Records from a data source

++++++++++++++++++++

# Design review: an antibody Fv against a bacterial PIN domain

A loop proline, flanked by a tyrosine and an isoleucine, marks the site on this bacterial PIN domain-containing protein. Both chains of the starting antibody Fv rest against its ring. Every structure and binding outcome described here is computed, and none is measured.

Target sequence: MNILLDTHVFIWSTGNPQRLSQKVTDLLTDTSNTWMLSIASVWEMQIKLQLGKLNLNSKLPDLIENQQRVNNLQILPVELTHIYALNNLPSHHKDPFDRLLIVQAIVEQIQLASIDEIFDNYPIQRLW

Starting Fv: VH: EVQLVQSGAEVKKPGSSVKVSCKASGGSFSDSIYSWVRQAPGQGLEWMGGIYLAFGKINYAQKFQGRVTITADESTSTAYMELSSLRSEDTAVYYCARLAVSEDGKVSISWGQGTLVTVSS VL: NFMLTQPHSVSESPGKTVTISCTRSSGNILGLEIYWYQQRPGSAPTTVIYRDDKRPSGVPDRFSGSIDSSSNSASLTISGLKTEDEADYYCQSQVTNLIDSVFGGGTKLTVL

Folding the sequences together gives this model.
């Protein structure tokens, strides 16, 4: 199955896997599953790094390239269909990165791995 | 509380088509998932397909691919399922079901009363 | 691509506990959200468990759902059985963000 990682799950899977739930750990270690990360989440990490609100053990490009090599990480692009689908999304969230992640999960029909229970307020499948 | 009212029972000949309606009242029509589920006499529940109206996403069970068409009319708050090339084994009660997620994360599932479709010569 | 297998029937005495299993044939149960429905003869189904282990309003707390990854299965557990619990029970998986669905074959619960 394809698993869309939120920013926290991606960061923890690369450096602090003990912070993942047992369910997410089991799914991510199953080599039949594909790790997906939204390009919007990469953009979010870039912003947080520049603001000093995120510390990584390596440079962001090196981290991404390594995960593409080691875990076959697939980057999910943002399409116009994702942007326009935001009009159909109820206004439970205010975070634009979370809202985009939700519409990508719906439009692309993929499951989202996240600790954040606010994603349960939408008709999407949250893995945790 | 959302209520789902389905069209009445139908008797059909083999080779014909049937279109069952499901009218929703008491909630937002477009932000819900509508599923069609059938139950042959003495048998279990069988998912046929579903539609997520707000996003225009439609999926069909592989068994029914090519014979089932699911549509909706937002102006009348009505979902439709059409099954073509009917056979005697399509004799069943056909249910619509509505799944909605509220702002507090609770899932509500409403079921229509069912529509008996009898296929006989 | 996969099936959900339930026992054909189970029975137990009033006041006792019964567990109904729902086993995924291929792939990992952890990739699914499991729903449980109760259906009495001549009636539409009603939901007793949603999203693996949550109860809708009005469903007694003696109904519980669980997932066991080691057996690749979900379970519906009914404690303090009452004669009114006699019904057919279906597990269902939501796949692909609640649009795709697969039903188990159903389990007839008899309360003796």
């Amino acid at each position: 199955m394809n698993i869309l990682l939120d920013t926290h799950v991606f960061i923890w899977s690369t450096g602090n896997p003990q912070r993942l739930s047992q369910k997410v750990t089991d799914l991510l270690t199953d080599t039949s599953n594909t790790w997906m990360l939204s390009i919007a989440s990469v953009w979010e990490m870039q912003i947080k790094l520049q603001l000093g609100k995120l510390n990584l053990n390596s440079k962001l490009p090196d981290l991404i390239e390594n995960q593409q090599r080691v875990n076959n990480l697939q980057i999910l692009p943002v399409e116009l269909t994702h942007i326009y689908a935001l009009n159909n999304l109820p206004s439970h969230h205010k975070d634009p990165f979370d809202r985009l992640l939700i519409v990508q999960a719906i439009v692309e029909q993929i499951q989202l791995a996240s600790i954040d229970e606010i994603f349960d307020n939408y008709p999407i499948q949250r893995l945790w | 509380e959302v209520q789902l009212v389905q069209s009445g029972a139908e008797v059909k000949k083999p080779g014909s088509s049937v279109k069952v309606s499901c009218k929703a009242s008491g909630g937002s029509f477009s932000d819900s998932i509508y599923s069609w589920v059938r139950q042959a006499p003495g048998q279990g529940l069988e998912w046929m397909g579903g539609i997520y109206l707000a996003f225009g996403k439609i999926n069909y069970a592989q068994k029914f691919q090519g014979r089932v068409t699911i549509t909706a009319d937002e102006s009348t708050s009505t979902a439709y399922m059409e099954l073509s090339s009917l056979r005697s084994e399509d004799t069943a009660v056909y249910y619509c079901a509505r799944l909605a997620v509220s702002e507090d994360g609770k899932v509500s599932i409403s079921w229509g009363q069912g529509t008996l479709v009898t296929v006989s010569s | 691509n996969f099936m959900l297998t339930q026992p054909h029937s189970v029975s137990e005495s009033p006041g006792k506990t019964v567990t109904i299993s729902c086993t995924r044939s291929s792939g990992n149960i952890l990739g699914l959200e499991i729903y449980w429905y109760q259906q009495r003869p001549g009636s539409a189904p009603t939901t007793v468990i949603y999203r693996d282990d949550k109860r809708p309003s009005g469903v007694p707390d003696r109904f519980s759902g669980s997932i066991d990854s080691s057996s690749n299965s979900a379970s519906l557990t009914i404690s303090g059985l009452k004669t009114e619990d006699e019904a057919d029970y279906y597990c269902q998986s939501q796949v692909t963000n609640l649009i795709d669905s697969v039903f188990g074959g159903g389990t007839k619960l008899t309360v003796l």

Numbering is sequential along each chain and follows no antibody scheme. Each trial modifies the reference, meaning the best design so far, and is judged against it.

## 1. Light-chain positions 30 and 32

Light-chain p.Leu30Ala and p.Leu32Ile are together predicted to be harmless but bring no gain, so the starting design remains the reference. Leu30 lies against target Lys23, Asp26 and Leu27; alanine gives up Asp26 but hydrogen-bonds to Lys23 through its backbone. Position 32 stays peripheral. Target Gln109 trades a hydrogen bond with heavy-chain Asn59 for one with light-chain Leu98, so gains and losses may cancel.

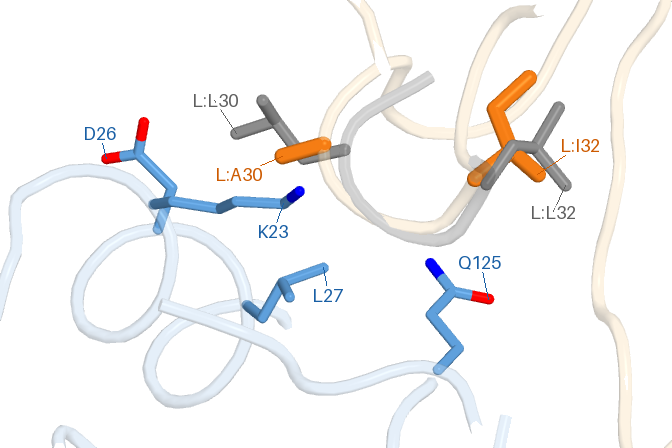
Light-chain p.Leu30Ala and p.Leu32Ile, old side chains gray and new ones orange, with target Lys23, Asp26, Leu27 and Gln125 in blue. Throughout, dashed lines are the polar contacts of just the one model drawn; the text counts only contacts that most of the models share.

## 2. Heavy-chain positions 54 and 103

++++++++++++++++++++

Look above and repeat, character for character, the lines from the first one to the line with "Folding the sequences", counting both.

# Design review: an antibody Fv against a bacterial PIN domain

A loop proline, flanked by a tyrosine and an isoleucine, marks the site on this bacterial PIN domain-containing protein. Both chains of the starting antibody Fv rest against its ring. Every structure and binding outcome described here is computed, and none is measured.

Target sequence: MNILLDTHVFIWSTGNPQRLSQKVTDLLTDTSNTWMLSIASVWEMQIKLQLGKLNLNSKLPDLIENQQRVNNLQILPVELTHIYALNNLPSHHKDPFDRLLIVQAIVEQIQLASIDEIFDNYPIQRLW

Starting Fv: VH: EVQLVQSGAEVKKPGSSVKVSCKASGGSFSDSIYSWVRQAPGQGLEWMGGIYLAFGKINYAQKFQGRVTITADESTSTAYMELSSLRSEDTAVYYCARLAVSEDGKVSISWGQGTLVTVSS VL: NFMLTQPHSVSESPGKTVTISCTRSSGNILGLEIYWYQQRPGSAPTTVIYRDDKRPSGVPDRFSGSIDSSSNSASLTISGLKTEDEADYYCQSQVTNLIDSVFGGGTKLTVL

Folding the sequences together gives this model.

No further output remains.